Human rhinovirus is responsible for the majority of virus-induced asthma exacerbations. To determine the immunologic mechanisms underlying rhinovirus-induced asthma exacerbations, we combined mouse models of allergic airways disease and human rhinovirus infection. We inoculated ovalbumin-sensitized and challenged BALB/c mice with rhinovirus serotype 1B, a minor group strain capable of infecting mouse cells. Compared to sham-infected, ovalbumin-treated mice, virus-infected mice showed increased lung infiltration with neutrophils, eosinophils and macrophages, airway cholinergic hyperresponsiveness, and increased lung expression of cytokines including eotaxin-1/CCL11, IL-4, IL-13 and IFN-γ. Administration of anti-eotaxin-1 attenuated rhinovirus-induced airway eosinophilia and responsiveness. Immunohistochemistry showed eotaxin-1 in the lung macrophages of virus-infected, ovalbumin-treated mice, and confocal fluorescence microscopy revealed co-localization of rhinovirus, eotaxin-1 and IL-4 in CD68-positive cells. RV inoculation of lung macrophages from ovalbumin-treated, but not PBS-treated, mice induced expression of eotaxin-1, IL-4, and IL-13 ex vivo. Macrophages from ovalbumin-treated mice showed increased expression of arginase-1, Ym-1, Mgl-2 and IL-10, indicating a shift in macrophage activation status. Depletion of macrophages from ovalbumin-sensitized and -challenged mice reduced eosinophilic inflammation and airway hyperreactivity following RV infection.

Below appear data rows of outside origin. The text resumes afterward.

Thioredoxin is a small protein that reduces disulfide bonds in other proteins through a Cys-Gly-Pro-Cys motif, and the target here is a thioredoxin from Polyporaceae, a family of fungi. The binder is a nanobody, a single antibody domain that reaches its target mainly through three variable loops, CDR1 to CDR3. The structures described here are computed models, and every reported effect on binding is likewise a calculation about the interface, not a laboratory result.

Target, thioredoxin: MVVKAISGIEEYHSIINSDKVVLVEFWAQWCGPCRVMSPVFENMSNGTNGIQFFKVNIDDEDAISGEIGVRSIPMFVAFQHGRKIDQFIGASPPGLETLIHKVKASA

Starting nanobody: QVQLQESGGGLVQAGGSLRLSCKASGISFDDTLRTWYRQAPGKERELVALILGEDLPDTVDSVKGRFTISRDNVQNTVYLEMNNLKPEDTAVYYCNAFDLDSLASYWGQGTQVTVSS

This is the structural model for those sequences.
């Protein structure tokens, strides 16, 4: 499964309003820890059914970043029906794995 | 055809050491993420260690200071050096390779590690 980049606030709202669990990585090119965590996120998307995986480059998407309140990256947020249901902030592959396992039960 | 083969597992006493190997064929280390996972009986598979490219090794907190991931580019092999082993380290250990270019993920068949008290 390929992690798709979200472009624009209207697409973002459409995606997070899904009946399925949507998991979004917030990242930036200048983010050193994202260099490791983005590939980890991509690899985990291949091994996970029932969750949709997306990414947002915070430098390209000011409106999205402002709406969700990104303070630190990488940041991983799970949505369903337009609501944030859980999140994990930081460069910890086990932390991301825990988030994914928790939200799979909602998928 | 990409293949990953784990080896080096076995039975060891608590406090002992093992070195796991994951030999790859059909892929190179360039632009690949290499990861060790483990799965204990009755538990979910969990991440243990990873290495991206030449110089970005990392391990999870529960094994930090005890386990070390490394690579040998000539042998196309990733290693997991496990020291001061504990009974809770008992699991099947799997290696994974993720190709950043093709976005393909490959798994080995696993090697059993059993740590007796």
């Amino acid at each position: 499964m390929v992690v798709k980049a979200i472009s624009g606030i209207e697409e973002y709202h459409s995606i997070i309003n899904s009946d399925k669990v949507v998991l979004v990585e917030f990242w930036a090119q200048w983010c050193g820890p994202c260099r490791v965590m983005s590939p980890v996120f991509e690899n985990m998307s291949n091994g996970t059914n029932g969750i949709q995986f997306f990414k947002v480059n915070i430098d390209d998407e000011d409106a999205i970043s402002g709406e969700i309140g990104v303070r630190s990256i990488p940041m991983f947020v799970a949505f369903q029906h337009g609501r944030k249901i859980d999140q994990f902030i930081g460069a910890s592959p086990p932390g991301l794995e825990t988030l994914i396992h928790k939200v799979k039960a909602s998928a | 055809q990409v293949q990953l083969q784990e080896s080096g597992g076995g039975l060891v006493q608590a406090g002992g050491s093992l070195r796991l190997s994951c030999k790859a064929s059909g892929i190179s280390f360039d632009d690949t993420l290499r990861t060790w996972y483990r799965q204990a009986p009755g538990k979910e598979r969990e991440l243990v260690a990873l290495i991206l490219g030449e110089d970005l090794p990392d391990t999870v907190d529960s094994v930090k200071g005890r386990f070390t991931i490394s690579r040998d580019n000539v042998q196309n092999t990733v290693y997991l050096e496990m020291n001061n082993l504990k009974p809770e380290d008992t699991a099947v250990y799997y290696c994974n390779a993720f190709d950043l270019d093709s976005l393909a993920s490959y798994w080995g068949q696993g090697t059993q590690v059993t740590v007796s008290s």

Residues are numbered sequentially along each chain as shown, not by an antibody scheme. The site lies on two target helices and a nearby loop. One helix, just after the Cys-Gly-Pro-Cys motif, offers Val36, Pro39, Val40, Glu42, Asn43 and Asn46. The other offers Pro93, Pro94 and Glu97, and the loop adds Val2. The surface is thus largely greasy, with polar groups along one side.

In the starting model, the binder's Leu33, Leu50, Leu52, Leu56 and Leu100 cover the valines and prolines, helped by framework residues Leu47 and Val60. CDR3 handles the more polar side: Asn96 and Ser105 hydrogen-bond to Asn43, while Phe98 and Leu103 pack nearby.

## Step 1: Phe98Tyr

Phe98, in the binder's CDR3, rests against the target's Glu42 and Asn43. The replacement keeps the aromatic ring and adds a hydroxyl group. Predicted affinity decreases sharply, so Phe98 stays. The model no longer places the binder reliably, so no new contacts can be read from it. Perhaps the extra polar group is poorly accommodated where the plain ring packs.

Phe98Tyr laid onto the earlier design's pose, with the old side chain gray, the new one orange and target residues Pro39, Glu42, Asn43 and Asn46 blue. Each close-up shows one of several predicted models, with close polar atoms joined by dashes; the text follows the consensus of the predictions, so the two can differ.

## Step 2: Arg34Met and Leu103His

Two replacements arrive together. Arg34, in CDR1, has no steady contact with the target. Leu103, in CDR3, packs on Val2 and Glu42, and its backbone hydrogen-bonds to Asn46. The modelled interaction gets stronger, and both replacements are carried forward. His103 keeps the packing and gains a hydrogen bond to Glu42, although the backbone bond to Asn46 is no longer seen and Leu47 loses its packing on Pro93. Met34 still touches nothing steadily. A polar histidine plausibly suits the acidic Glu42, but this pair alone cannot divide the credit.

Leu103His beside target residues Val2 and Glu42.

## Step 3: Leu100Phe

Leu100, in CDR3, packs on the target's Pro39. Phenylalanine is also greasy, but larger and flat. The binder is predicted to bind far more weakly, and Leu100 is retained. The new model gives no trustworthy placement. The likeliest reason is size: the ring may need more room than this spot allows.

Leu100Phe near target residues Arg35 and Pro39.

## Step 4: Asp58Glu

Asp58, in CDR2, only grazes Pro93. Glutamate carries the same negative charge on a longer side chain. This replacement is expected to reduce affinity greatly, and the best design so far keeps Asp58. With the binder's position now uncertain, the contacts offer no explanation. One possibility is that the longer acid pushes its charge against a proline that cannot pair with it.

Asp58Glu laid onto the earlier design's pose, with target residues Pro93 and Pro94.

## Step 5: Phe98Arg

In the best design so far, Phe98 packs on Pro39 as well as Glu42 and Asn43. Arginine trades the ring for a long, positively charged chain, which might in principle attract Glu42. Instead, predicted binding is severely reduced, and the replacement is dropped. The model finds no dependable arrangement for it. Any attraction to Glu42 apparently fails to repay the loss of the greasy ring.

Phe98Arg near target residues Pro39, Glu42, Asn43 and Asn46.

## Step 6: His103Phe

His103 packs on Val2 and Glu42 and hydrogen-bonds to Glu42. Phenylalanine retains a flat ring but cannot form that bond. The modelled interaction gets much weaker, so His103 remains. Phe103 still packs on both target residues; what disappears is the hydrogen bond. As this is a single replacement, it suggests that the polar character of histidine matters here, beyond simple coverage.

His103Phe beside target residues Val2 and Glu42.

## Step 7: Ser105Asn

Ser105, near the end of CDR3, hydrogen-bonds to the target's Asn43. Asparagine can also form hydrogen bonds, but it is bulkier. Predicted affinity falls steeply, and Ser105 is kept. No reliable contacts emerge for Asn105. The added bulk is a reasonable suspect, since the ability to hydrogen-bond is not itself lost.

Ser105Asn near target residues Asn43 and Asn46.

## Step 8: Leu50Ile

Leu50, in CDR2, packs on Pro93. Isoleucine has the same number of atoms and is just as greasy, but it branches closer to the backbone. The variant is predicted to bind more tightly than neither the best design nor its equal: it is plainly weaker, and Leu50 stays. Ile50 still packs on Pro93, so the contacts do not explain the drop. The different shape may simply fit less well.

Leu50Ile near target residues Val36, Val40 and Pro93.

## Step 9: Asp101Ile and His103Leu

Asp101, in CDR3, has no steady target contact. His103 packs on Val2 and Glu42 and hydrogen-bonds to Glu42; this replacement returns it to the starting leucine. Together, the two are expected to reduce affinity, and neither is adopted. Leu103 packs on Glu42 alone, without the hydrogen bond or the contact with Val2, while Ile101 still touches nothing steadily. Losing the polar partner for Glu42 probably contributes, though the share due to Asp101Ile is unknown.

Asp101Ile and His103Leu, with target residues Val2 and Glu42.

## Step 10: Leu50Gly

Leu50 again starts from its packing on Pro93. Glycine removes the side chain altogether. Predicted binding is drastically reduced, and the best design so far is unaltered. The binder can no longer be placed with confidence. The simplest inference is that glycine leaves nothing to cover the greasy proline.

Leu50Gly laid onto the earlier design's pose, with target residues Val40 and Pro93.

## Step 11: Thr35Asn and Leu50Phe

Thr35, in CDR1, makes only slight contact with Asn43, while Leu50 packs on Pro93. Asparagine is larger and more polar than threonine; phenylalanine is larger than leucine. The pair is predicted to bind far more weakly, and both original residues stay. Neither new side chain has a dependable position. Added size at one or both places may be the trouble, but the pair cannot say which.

We conclude that augmented airway eosinophilic inflammation and hyperresponsiveness in RV-infected mice with allergic airways disease is directed in part by eotaxin-1. Airway macrophages from mice with allergic airways disease demonstrate a change in activation state characterized in part by altered eotaxin and IL-4 production in response to RV infection. These data provide a new paradigm to explain RV-induced asthma exacerbations.